Ahora bien. Pese a las orejeras ideológicas que delatan, aquellos debates tienen algo que en el mundo de hoy ha sido barrido por, de un lado, la banalidad y la frivolidad, y, por otro, el oscurantismo académico: la preocupación por los grandes temas de la justicia y la injusticia, la explotación de los más por los menos, el contenido real de la libertad, cómo conciliar ésta con la justicia e impedir que sea sólo una abstracción metafísica, etcétera.
Nota LB:
Por una parte, nos llamó la atención una fotografía hogareña, en la que dos personas conversaban respaldadas – entre otras – por la fotografía en blanco y negro de Sartre. Aparecida en las redes sociales (Ana Sosa / Facebook, 14/12/12), nos hizo meditar sobre la suprema importancia mediática alcanzada por el hoy olvidado. Le escribimos a Ana en dos ocasiones, obteniendo la debida autorización para su publicación y la identificación de las personas en cuestión: Elisa Arráiz Lucca y Roberto Lovera de Sola, dueño de casa, departen bajo la cámara de Sosa.

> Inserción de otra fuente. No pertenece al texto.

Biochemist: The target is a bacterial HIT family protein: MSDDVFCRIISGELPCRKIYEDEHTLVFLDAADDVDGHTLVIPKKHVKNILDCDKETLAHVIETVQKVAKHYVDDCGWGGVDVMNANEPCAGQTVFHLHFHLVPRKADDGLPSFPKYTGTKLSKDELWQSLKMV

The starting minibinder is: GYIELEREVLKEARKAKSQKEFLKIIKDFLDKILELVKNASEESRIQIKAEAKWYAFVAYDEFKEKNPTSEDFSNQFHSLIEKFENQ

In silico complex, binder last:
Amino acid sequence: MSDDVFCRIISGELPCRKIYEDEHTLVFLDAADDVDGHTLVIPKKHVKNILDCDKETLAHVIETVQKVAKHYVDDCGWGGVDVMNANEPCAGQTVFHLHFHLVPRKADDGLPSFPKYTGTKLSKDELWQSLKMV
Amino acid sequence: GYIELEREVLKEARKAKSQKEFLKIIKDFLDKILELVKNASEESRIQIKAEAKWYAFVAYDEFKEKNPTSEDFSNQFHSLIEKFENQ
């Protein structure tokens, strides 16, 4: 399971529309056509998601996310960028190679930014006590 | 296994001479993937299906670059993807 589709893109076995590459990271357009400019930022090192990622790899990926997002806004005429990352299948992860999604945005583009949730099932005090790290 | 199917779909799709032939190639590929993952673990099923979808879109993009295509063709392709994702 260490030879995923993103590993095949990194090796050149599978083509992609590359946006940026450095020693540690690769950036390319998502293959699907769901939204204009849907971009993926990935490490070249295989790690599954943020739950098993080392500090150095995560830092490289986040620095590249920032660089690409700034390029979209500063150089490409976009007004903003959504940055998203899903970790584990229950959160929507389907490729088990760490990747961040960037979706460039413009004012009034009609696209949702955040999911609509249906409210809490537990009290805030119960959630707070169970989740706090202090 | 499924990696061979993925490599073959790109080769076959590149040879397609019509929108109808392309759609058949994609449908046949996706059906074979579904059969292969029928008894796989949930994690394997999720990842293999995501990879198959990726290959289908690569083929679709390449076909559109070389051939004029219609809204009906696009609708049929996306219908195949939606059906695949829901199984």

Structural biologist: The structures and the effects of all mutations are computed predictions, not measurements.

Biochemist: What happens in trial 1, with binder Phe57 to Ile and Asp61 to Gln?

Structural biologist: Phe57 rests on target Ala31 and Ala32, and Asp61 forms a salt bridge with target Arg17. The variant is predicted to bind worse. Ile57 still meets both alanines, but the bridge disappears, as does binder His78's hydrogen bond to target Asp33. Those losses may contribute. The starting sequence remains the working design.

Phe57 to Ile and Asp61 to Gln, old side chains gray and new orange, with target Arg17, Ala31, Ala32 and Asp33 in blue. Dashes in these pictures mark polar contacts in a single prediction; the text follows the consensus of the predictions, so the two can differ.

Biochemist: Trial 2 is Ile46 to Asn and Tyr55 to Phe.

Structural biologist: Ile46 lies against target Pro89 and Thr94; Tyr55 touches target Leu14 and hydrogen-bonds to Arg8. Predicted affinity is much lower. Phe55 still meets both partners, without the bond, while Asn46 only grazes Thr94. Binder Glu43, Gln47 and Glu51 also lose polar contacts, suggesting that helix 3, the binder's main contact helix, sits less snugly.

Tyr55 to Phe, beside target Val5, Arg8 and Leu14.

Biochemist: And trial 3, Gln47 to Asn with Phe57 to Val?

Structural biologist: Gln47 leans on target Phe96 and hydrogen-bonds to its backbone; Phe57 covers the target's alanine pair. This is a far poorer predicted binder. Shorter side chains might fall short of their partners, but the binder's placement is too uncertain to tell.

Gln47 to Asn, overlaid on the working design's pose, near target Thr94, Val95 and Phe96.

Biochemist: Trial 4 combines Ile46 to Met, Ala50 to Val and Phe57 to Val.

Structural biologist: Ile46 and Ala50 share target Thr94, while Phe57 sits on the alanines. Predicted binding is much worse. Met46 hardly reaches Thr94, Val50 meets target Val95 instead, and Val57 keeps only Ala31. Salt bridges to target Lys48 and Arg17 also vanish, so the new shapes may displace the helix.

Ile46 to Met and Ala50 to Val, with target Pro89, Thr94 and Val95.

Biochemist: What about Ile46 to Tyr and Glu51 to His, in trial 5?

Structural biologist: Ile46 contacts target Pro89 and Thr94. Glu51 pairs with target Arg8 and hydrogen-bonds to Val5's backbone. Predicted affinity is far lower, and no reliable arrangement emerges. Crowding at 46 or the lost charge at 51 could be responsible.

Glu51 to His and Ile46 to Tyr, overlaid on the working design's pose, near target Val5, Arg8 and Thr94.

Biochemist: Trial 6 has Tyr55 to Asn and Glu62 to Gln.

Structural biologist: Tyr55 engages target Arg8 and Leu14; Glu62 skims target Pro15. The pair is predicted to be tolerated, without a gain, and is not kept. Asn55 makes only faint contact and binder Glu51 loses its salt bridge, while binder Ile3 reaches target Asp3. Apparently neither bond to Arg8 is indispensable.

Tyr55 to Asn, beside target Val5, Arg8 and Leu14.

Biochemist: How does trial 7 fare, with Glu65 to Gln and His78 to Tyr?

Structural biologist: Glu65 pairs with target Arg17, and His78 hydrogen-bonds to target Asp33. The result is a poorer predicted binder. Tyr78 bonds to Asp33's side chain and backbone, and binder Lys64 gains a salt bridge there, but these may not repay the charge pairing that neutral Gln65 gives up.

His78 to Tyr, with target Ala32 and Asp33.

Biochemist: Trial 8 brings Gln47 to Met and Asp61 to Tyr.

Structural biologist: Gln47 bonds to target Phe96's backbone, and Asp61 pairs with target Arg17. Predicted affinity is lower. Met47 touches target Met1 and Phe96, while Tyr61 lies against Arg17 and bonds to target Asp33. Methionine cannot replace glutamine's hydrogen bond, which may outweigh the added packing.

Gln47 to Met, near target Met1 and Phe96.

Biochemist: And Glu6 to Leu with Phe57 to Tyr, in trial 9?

Por otra, casualmente, Vargas Llosa después escribe sobre el agitador de Paris del ’68, como antes lo fue – devenido profeta – de los movimientos insurreccionales latinoamericanos, a raíz de la defensa personal y escrita del proceso cubano. Por ello, ejemplificándolo, recordamos y traemos a colación un comentario suelto, publicado en Crítica Contemporánea, Caracas (nr. 5 de mayo-junio de 1961). Sin dudas, tamaña demostración de amistad, generó muchísimos amigos en este lado del mundo que, sobrevivientes, ya ni lo mencionan.

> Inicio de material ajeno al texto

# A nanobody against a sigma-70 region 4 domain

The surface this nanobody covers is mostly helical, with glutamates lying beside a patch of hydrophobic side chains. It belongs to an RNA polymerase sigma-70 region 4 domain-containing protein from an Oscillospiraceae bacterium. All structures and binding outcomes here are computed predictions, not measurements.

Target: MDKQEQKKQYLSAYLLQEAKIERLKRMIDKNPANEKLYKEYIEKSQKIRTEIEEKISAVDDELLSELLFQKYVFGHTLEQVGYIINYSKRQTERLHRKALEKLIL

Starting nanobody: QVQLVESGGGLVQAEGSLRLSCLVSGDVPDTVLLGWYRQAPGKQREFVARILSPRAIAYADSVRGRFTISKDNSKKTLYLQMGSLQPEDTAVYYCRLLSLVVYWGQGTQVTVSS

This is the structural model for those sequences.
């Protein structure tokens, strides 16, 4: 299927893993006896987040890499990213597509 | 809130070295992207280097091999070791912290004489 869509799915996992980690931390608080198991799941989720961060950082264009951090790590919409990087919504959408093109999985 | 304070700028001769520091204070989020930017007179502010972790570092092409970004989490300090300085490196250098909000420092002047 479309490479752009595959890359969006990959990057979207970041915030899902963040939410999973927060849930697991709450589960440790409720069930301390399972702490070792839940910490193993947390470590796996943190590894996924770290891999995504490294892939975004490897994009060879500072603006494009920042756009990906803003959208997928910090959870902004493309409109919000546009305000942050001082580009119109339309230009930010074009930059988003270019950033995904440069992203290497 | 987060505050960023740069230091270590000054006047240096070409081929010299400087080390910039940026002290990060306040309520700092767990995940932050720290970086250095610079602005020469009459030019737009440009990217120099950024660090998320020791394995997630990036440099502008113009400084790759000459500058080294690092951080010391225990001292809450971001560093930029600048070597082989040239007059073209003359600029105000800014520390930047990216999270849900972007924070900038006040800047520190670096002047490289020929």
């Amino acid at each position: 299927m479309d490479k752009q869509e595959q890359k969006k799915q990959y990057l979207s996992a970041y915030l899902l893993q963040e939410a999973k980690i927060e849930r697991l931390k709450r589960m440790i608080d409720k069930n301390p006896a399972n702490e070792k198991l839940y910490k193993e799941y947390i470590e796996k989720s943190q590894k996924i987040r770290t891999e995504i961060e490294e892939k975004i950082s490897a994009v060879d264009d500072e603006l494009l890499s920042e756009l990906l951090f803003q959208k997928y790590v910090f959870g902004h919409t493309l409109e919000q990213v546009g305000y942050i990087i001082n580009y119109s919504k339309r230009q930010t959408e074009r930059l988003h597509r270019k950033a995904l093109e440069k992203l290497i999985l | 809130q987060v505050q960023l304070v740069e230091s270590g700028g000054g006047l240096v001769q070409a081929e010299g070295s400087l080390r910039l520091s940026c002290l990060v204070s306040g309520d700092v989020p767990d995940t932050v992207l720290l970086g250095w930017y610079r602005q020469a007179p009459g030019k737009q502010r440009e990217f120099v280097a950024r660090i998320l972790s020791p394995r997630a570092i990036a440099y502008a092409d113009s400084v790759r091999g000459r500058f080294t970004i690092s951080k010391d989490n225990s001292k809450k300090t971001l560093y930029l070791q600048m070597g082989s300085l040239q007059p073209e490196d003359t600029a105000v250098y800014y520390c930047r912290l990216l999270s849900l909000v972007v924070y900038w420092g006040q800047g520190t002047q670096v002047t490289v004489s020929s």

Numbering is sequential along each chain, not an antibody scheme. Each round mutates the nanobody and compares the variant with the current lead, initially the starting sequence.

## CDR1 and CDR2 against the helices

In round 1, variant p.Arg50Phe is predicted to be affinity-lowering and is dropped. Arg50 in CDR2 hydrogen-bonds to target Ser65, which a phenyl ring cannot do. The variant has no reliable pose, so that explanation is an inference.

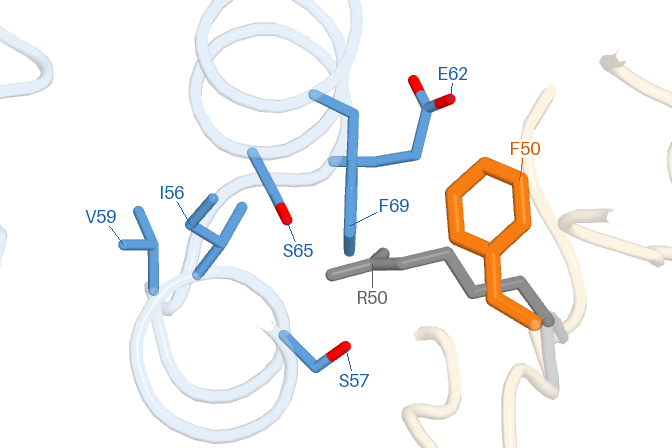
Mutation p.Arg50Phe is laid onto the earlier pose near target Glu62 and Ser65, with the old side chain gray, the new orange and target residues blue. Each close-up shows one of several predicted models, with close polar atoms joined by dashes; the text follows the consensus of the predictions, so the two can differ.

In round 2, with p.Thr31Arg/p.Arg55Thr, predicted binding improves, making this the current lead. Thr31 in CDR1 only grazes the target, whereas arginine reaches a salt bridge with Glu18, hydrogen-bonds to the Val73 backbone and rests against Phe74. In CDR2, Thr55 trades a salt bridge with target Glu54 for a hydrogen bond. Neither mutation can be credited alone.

Finalmente, de arriba hacia abajo, nos hicimos de varias ilustraciones: la de Manuel Vicent (El País), seguida por las de un autor desconocido (tomada de la red), Ugo (El Nacional), y otro autor insuficientemente identificado, que apareció en Crítica Contemporánea, Caracas (nr. 1 de mayo-junio de 1960), con un texto de Juan Nuño sobre el teatro sartreano, seguramente comprendido en un libro ulterior sobre el francés, publicado – si mal no recordamos – por la UCV. Empero, es necesario observar la meritoria ilustración de Vicent que contrasta con el igualmente ocupado Ugo, a quien admiramos aunque evidentemente sólo confía en el trazo acostumbrado, sin el ingenio de sus ya antiguos atrevimientos: referido en el blog con anterioridad, es el riesgo de trabajar con los artículos de don Mario aparecidos con anterioridad en diferentes latitudes.